In 1610 he was appointed to the bishopric of Derry, after some opposition from supporters of Dean William Webb. Babington was chosen as an advocate of a persuasive missionary approach to convert the native population to the reformed faith, an approach which was preferred by King James and his Privy Council. His predecessor, George Montgomery, was considered disappointing in his dedication to missionary and pastoral work and translated to Meath in 1609. Babington tried a new approach with his clergy. In his own words, he "did not violently go to work with them nor urge them by authority, but endeavoured rather to persuade their consciences by arguments and reasons." He tried also to compromise by being content with an Oath of Allegiance instead of insisting on an Oath of Supremacy, and approving an Irish language translation of the liturgy. Babington successfully convinced one of the diocesan chapters to agree.

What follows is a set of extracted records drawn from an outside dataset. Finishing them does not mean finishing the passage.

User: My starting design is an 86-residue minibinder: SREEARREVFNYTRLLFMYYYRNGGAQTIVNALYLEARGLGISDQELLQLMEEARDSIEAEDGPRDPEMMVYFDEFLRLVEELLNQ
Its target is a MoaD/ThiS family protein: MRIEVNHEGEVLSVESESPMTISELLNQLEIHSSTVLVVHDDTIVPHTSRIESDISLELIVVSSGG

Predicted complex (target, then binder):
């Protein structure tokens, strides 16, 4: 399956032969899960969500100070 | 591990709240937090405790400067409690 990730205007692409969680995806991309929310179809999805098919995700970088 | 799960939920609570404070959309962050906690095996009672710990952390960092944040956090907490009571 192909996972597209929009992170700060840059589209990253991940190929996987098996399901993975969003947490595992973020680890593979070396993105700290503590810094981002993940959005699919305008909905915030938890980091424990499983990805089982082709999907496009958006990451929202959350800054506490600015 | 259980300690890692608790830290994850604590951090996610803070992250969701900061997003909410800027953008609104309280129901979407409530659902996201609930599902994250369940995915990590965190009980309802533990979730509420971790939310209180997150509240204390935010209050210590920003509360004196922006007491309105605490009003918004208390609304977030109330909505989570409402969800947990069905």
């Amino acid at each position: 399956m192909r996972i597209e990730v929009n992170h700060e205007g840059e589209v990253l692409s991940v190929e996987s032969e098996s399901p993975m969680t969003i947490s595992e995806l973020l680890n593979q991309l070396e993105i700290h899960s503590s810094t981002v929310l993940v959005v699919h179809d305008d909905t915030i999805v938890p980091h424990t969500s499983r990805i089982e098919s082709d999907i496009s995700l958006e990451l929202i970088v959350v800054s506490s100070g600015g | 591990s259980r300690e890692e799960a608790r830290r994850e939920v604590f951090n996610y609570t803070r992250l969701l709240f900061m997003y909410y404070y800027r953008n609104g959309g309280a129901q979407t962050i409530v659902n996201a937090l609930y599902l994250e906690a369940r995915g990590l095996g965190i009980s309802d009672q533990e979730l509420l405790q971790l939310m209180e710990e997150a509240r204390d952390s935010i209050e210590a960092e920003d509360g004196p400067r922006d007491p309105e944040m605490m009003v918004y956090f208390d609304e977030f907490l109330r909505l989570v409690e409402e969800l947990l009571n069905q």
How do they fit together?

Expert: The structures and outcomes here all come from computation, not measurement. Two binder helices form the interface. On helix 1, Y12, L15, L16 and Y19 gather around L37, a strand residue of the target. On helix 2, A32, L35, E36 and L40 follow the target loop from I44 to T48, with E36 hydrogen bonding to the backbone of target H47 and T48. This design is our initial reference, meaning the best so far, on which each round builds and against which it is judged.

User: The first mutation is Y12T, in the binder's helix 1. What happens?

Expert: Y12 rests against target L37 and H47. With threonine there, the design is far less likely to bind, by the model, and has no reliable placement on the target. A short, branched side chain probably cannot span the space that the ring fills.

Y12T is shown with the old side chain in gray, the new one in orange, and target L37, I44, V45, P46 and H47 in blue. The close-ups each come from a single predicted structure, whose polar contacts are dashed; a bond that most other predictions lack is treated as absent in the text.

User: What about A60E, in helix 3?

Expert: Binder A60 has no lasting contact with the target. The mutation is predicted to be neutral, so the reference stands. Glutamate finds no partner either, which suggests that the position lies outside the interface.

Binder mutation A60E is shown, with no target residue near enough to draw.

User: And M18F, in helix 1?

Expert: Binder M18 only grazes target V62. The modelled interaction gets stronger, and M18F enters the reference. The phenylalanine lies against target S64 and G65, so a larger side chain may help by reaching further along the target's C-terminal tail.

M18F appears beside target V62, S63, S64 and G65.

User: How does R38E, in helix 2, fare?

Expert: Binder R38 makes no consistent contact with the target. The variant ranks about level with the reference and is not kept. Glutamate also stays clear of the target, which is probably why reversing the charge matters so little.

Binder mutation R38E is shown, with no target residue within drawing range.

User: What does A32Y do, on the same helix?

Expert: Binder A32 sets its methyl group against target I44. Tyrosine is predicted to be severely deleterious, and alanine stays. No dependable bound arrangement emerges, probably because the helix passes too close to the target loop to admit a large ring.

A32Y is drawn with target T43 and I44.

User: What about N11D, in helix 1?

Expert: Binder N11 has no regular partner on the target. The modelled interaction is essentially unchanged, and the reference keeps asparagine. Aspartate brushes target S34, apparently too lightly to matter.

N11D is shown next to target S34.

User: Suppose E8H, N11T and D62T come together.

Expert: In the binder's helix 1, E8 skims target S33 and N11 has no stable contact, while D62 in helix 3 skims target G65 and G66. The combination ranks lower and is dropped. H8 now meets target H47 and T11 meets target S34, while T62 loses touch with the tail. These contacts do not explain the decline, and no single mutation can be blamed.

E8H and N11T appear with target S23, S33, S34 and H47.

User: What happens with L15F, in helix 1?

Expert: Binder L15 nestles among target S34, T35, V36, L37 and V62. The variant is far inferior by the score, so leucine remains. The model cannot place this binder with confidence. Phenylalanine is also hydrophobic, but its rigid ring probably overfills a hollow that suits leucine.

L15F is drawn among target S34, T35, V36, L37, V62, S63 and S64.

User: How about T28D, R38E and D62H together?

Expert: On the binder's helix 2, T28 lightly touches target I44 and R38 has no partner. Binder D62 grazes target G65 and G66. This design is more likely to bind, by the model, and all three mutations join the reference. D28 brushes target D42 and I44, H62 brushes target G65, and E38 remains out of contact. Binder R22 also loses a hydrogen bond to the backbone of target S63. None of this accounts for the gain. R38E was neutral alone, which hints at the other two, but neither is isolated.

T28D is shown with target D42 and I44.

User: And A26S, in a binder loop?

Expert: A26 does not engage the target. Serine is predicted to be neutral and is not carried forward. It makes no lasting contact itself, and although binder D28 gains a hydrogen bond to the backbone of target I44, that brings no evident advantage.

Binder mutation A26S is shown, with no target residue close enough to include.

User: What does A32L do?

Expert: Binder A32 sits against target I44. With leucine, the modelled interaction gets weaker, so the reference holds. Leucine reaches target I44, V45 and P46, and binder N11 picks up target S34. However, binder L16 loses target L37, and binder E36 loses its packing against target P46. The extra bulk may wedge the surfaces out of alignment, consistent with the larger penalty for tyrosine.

Bishop Babington died unexpectedly early on 10 September 1611. Among Catholics his death was ascribed to a divine punishment as he suggested to Andrew Knox, Bishop of Raphoe, to destroy the wooden statue of the Virgin at Agivey. The statue was attributed to miraculous cures which drew pilgrims even from the Pale. Bishop Knox himself took the statue from Agivey and brought it to Coleraine, where it was destroyed by fire in the town centre.